Ein sog. Ausfallhonorar für den Fall der Verspätung oder des Ausbleibens des Patienten ist weder in der GOP oder dem EBM vorgesehen. Dennoch können derartige Honorare vereinbart werden. Auch nach der Berufsordnung der OPK ist die Vereinbarung von Ausfallhonoraren grundsätzlich zulässig. Denn Psychotherapeuten führen in der Regel eine reine Bestellpraxis hinsichtlich der Durchführung psychotherapeutischer Behandlungsstunden. Die Behandlungstermine werden mit Patienten im Voraus festgelegt, um den reibungslosen Praxisbetrieb zu gewährleisten und allen Patienten im erforderlichen Umfang zur Verfügung zu stehen Sagt der Patient einen fest vereinbarten Behandlungstermin kurzfristig ab oder bleibt er der Behandlung unentschuldigt fern, ist dies für Psychotherapeuten nicht nur ärgerlich, sondern stört auch den geordneten Praxisablauf. Überdies hat der betroffene Psychotherapeut finanzielle Einbußen, sofern er den Termin nicht anderweitig vergeben kann. Allerdings sind beim Vereinbaren eines Ausfallhonorars neben rechtlichen Vorgaben auch berufsethische Ziele zu achten. Denn nach § 3 Berufsordnung sind Psychotherapeuten grundsätzlich verpflichtet, ihren Beruf gewissenhaft auszuüben und dem ihnen entgegengebrachten Vertrauen zu entsprechen. Bei der Berufsausübung sind die international anerkannten ethischen Prinzipien zu beachten, insbesondere die Autonomie der Patienten zu respektieren, Schaden zu vermeiden, Nutzen zu mehren und Gerechtigkeit anzustreben.

 

1.2 Zeitpunkt der Vereinbarung

Nach § 7 Absatz 1 Berufsordnung bedarf jede psychotherapeutische Behandlung

der Einwilligung und setzt eine Aufklärung voraus. Diese hat vor Beginn der Behandlung zu erfolgen und umfasst die Information über sämtliche Honorarregelungen (7 Abs. 2 S. 2 Berufsordnung). Damit umfasst die Pflicht zur wirtschaftlichen Aufklärung selbstverständlich auch die Vereinbarung eines Ausfallhonorars.

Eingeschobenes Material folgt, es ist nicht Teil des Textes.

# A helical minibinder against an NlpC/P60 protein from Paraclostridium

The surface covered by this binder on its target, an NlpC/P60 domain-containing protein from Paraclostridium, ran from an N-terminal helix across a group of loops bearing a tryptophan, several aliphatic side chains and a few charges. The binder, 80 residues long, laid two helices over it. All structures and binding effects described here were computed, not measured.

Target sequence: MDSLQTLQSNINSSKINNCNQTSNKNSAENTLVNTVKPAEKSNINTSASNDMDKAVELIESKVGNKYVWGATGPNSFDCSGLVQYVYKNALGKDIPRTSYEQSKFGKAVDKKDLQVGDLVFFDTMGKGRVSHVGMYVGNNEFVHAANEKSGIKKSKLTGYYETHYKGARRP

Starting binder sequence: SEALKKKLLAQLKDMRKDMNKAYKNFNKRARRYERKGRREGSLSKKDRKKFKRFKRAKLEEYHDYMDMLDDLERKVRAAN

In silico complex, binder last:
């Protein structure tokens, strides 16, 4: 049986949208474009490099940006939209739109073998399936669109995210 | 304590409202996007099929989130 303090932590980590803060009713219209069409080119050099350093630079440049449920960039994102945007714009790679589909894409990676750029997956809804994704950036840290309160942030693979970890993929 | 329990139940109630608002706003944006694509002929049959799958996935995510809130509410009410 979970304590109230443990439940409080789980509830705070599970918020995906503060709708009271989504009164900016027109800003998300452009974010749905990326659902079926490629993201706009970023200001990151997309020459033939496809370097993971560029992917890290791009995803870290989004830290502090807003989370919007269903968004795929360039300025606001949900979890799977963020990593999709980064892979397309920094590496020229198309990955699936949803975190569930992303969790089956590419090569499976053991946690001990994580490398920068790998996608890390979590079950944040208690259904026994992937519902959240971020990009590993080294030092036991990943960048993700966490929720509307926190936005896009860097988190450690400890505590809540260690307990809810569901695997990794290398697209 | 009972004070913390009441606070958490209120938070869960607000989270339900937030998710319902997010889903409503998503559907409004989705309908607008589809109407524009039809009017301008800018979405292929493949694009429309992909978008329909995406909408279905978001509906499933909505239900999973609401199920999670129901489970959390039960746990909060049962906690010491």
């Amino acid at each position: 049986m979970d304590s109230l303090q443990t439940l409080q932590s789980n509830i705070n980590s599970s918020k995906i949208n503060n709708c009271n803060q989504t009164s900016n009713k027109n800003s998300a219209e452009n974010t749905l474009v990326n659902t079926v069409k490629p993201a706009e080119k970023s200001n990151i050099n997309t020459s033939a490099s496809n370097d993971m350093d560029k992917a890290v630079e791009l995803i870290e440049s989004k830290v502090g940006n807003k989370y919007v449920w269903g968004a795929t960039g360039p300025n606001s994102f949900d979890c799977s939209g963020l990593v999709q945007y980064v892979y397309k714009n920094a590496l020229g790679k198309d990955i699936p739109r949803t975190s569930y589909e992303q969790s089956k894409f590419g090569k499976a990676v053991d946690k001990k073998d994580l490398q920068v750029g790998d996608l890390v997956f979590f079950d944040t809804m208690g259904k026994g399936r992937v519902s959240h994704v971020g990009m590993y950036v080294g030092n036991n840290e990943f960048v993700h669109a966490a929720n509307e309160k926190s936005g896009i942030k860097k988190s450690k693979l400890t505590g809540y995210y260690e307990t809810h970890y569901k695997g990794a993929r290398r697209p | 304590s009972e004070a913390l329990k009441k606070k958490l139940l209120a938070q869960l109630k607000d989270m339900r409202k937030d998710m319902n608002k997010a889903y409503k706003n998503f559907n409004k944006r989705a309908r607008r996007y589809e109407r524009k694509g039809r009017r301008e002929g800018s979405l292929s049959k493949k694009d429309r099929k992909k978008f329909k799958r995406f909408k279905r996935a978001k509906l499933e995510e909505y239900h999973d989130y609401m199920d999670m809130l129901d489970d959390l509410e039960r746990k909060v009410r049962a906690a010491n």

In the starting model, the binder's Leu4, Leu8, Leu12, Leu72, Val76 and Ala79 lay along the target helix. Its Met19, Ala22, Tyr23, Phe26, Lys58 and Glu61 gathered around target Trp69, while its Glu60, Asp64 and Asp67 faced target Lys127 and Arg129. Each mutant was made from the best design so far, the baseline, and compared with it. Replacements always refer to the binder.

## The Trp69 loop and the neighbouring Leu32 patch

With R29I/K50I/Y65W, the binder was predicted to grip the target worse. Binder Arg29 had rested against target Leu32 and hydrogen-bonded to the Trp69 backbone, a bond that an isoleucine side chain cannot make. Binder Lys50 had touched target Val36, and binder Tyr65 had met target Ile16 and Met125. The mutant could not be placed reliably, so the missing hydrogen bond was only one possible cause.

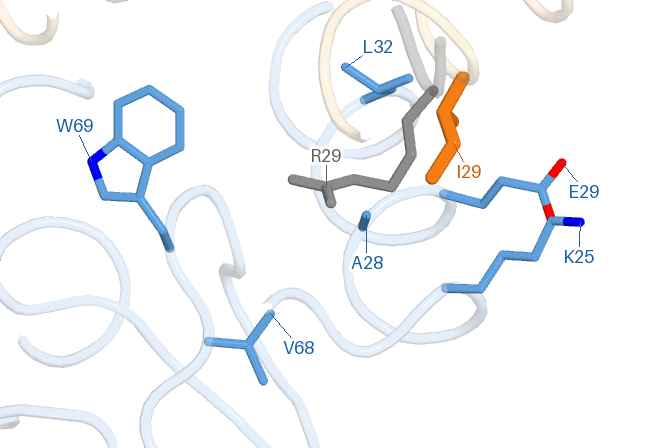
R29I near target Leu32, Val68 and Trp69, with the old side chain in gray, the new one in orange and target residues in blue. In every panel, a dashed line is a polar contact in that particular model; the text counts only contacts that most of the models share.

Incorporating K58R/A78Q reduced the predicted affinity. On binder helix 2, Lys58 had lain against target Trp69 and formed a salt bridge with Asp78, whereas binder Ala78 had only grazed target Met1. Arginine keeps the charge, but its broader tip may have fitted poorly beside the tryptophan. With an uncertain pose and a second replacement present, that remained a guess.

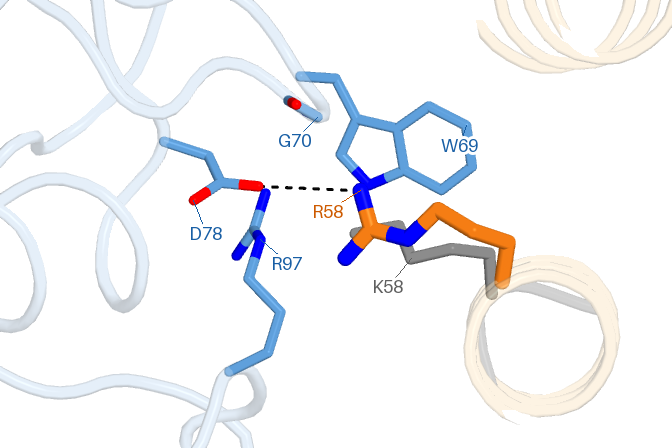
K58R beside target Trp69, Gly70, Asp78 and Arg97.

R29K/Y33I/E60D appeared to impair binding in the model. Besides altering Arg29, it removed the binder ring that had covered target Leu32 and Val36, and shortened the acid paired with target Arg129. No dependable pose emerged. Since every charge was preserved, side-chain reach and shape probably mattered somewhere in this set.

Dazu heißt es explizit in § 14 Absatz 3 Berufsordnung: „Honorarfragen sind zu Beginn der Leistungserbringung zu klären.“ Dies dient u.a. dazu, Patienten zu ermöglichen, die Zusammenarbeit mit dem Therapeuten unter finanziellen Gesichtspunkten abzuwägen, bevor er sich emotional bereits stark gebunden hat (Dr. Martin Stellpflug und Inge Berns, Musterberufsordnung für psychologische Psychotherapeuten und Kinder- und Jugendlichenpsychotherapeuten, Rdnr. 577, Musterberufsordnung, 3. Auflage 2015).

 

1.3 Höhe des Ausfallhonorars

Die Höhe des beanspruchten Ausfallhonorars ist in der Vereinbarung konkret anzugeben und muss nach § 14 Berufsordnung angemessen sein. Dies bedeutet, dass das Ausfallhonorar grundsätzlich nicht höher sein darf als die Vergütung, die bei Abhaltung der Sitzung angefallen wäre.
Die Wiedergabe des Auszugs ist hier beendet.